** EXERCISE DATA follows **
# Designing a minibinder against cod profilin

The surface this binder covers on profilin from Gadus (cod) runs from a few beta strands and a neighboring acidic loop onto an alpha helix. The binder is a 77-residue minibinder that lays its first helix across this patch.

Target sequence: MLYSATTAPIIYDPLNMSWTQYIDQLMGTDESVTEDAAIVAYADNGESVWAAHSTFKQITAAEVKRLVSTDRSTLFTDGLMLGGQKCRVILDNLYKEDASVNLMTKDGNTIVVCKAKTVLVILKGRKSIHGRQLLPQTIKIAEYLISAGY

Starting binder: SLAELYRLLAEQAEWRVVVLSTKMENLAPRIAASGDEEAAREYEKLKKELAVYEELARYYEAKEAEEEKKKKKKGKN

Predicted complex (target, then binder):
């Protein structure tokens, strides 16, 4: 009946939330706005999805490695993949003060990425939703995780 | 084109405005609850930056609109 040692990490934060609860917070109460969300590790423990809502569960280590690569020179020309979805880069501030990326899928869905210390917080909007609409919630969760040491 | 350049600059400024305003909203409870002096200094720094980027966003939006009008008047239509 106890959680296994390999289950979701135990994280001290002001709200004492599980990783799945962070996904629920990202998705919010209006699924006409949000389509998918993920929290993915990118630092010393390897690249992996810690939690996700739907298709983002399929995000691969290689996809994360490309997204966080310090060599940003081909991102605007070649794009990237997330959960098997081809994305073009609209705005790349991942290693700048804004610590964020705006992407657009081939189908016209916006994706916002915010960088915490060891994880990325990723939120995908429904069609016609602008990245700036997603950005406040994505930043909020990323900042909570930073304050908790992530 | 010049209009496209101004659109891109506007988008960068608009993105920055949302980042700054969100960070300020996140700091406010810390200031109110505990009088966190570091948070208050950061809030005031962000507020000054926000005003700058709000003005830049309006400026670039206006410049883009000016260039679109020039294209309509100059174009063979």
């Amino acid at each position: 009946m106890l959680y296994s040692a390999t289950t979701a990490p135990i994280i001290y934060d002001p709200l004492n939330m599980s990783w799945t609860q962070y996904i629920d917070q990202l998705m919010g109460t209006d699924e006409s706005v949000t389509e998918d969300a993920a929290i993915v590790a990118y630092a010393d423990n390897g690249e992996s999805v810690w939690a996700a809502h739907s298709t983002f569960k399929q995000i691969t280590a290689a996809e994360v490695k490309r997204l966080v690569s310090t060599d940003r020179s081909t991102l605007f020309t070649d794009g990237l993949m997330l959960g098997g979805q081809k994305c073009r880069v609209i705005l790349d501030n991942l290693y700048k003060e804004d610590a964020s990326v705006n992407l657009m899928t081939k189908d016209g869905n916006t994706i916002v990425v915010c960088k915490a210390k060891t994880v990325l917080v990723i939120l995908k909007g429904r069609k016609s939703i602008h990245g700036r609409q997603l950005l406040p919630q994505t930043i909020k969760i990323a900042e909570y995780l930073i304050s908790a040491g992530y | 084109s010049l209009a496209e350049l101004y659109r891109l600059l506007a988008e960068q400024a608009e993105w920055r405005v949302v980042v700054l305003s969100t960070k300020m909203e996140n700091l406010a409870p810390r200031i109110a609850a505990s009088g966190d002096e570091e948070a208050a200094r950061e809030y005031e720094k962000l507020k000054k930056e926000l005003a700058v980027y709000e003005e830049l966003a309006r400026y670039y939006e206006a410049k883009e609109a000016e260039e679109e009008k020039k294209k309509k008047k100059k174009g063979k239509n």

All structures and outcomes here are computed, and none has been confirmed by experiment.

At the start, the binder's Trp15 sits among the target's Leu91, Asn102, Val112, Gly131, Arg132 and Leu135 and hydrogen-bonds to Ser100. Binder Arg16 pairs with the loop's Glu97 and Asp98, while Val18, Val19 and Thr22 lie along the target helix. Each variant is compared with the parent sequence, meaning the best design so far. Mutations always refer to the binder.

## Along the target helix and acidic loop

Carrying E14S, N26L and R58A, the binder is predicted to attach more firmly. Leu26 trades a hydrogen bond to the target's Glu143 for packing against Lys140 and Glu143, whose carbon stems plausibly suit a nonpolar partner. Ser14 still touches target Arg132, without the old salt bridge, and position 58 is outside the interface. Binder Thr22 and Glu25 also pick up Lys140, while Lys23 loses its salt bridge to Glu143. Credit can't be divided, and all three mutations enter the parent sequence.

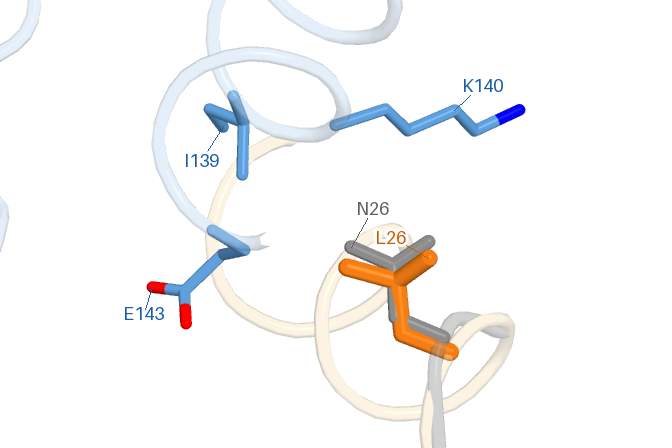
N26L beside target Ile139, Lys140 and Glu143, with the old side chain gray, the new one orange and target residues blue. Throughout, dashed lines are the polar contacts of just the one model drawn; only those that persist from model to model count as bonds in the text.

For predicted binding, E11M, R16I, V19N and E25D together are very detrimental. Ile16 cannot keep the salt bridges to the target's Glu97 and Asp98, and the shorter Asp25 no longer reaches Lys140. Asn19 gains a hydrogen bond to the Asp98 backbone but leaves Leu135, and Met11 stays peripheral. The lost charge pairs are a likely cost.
** End of EXERCISE DATA **
WHAT YOU HAVE TO DO: Search each line of the data above for "acidic", and copy the lines where it occurs.

WRITTEN RESPONSE:
The surface this binder covers on profilin from Gadus (cod) runs from a few beta strands and a neighboring acidic loop onto an alpha helix. The binder is a 77-residue minibinder that lays its first helix across this patch.
## Along the target helix and acidic loop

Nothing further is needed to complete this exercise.